Find the lines holding the string "MYQLFVEEHFDAAHYLPEYNGKCERLHGHRFKVVVRVEAESVGSDGTAYDFAEIKRLLRELLSQVDHTCLNELGPFSAKAPSSENIAAWLYWELQPRFEDTPVRLANVEVWESPTAGVSYSP" in the data, then copy all of them.

**Supplied material**
************

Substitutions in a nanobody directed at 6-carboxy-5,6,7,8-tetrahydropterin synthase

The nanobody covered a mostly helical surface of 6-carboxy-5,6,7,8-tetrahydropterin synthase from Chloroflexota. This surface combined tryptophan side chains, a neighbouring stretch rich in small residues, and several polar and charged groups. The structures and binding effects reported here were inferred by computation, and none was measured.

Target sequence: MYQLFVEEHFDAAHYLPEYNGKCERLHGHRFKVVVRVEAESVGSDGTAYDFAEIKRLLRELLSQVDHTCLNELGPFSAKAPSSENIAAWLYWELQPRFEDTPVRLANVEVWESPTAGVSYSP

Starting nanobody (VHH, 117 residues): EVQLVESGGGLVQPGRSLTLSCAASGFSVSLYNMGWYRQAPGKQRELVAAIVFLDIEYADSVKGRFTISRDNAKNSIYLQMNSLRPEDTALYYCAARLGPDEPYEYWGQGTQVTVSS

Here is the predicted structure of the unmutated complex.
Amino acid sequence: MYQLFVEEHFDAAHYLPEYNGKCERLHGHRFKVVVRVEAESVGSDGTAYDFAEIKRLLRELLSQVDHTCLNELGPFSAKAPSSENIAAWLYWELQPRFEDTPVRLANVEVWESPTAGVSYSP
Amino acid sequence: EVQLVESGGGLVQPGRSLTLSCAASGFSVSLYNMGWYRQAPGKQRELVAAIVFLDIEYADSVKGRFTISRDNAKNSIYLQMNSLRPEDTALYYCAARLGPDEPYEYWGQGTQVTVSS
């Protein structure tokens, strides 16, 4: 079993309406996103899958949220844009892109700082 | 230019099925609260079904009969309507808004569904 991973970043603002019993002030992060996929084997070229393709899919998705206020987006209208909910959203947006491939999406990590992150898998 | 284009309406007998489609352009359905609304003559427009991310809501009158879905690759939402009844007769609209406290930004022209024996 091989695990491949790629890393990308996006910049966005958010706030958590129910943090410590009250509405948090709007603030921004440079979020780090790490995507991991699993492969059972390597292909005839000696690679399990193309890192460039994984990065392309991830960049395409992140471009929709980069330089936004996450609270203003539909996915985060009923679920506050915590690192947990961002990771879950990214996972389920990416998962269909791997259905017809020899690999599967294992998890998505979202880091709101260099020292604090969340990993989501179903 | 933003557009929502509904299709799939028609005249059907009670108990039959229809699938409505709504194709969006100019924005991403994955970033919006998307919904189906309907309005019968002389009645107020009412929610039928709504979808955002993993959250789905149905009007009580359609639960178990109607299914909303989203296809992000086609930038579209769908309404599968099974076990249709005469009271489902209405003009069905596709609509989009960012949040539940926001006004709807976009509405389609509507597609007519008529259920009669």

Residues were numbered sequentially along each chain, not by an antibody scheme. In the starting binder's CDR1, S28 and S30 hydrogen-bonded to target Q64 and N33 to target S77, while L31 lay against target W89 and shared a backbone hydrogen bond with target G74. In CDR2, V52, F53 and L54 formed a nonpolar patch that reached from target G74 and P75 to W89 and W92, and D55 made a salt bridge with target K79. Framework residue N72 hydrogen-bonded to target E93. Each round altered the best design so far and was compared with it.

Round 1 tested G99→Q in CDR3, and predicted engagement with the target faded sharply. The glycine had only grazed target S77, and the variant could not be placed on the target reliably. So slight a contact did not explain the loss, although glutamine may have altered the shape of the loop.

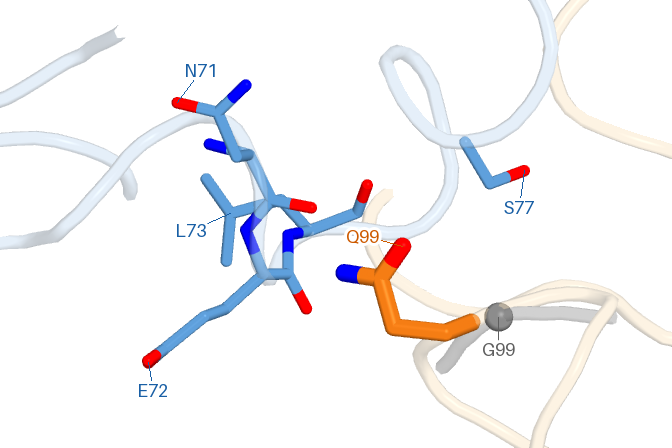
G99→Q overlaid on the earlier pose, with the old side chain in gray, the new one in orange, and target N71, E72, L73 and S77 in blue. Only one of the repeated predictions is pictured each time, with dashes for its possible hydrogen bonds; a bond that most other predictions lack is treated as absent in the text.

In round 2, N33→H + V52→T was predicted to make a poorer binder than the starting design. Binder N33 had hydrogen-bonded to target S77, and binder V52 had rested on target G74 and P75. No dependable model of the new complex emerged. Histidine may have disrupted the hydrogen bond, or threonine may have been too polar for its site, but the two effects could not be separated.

************

**Solution below**
Target sequence: MYQLFVEEHFDAAHYLPEYNGKCERLHGHRFKVVVRVEAESVGSDGTAYDFAEIKRLLRELLSQVDHTCLNELGPFSAKAPSSENIAAWLYWELQPRFEDTPVRLANVEVWESPTAGVSYSP
Amino acid sequence: MYQLFVEEHFDAAHYLPEYNGKCERLHGHRFKVVVRVEAESVGSDGTAYDFAEIKRLLRELLSQVDHTCLNELGPFSAKAPSSENIAAWLYWELQPRFEDTPVRLANVEVWESPTAGVSYSP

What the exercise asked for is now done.